▶ PROBLEM TO SOLVE: In the following material, identify every line holding the string "acid" and return it.

▶ SUPPLIED DATA:
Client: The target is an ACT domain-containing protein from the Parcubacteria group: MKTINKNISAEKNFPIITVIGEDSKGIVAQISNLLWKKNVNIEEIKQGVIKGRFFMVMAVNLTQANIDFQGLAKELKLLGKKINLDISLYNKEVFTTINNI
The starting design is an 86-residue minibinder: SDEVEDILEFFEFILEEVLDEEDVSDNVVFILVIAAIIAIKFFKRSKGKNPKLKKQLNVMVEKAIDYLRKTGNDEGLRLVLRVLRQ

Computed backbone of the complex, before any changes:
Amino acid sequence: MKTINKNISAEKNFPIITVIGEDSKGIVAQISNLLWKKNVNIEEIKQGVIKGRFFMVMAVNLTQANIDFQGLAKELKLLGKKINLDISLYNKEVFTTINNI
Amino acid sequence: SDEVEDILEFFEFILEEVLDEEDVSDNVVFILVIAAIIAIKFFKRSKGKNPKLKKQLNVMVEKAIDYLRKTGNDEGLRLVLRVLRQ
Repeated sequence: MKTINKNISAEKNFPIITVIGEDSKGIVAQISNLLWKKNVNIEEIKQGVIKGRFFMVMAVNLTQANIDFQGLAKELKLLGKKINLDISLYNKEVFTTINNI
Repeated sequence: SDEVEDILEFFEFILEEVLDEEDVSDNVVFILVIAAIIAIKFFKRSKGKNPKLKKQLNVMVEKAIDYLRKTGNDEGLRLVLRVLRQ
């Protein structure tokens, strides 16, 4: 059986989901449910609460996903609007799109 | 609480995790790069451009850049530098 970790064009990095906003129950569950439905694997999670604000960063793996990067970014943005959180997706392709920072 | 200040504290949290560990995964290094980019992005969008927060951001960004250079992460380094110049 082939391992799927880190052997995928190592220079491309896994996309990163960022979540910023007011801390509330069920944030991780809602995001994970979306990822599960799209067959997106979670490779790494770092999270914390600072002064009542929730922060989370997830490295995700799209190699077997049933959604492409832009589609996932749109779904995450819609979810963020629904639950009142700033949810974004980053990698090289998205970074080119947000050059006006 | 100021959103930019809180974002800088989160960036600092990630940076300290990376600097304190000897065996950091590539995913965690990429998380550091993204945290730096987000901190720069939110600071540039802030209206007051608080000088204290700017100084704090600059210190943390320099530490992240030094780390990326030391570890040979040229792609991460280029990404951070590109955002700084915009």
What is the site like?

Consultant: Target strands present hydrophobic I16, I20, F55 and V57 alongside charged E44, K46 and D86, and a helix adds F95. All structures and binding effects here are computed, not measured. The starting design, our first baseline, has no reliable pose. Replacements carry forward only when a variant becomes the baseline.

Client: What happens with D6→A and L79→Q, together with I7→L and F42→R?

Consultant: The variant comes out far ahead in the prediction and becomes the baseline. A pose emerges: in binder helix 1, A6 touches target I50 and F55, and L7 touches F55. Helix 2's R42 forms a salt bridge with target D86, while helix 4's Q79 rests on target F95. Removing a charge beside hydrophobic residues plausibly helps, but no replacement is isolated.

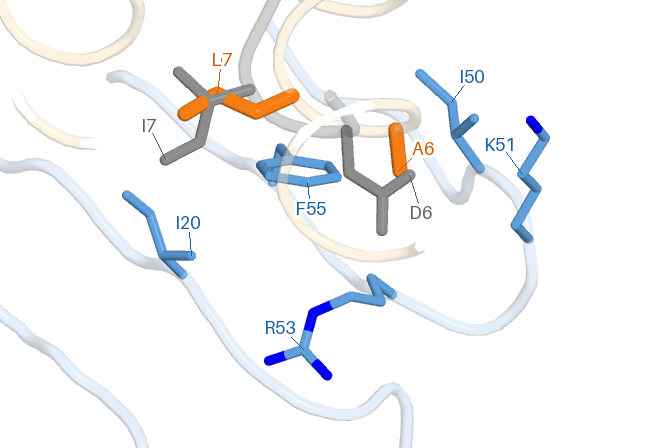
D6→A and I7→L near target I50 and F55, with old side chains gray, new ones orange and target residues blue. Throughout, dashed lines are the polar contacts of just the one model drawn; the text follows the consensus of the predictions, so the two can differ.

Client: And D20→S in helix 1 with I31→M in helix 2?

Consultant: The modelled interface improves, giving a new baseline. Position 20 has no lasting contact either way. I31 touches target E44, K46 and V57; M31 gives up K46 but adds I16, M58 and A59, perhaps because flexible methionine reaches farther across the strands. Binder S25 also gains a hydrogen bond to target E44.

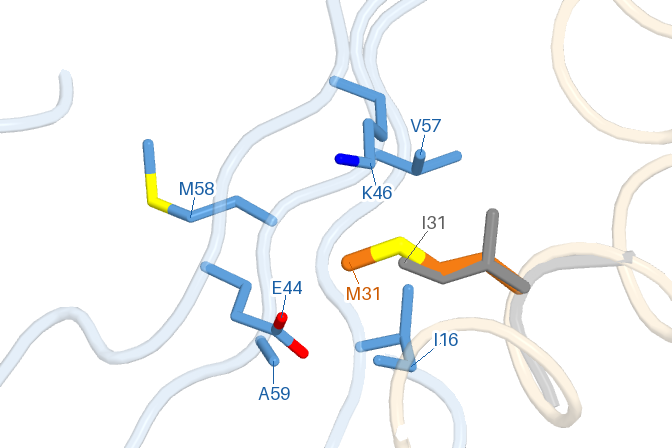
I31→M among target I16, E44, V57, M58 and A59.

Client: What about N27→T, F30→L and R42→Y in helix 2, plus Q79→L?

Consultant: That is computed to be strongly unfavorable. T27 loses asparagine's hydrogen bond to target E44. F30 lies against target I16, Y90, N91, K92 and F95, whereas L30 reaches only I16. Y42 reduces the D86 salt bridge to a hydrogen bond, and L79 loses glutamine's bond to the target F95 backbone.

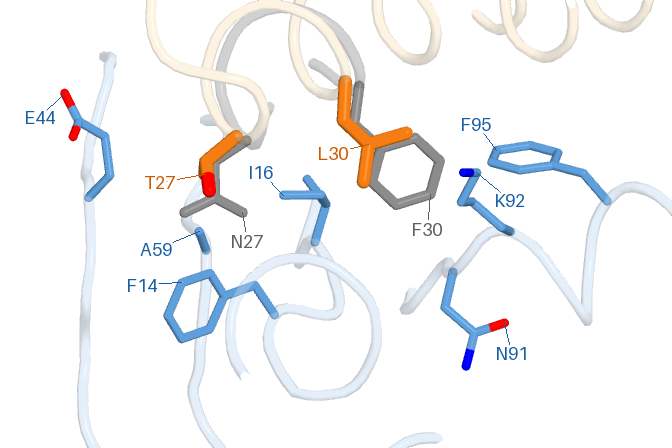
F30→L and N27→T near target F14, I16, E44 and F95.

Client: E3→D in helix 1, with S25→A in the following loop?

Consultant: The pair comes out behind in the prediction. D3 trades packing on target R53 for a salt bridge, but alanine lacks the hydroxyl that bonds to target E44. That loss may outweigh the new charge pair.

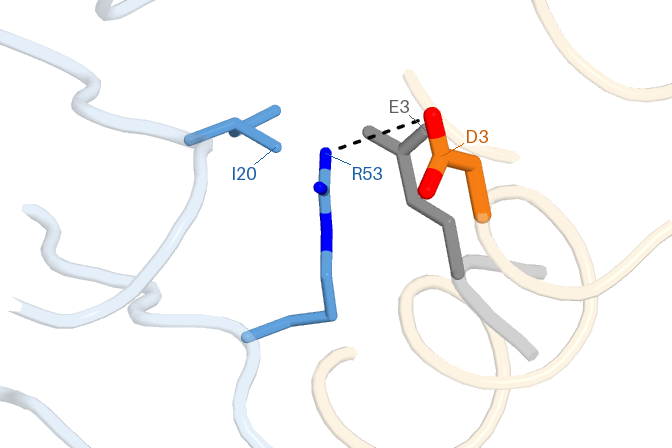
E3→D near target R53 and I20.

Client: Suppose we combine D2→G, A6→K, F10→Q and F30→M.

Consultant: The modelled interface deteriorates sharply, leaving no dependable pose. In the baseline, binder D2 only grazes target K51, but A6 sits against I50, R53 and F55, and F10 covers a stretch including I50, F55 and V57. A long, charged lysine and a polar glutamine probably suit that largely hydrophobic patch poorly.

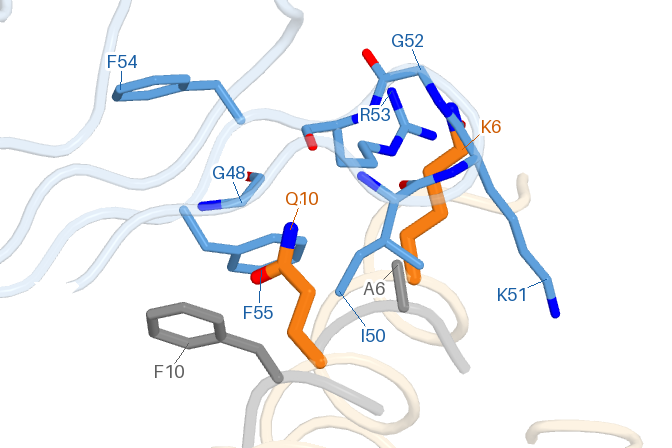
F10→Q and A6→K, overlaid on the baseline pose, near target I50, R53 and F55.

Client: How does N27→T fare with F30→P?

▶ RESPONSE FOR THIS EXERCISE:
Amino acid sequence: MKTINKNISAEKNFPIITVIGEDSKGIVAQISNLLWKKNVNIEEIKQGVIKGRFFMVMAVNLTQANIDFQGLAKELKLLGKKINLDISLYNKEVFTTINNI
Amino acid sequence: SDEVEDILEFFEFILEEVLDEEDVSDNVVFILVIAAIIAIKFFKRSKGKNPKLKKQLNVMVEKAIDYLRKTGNDEGLRLVLRVLRQ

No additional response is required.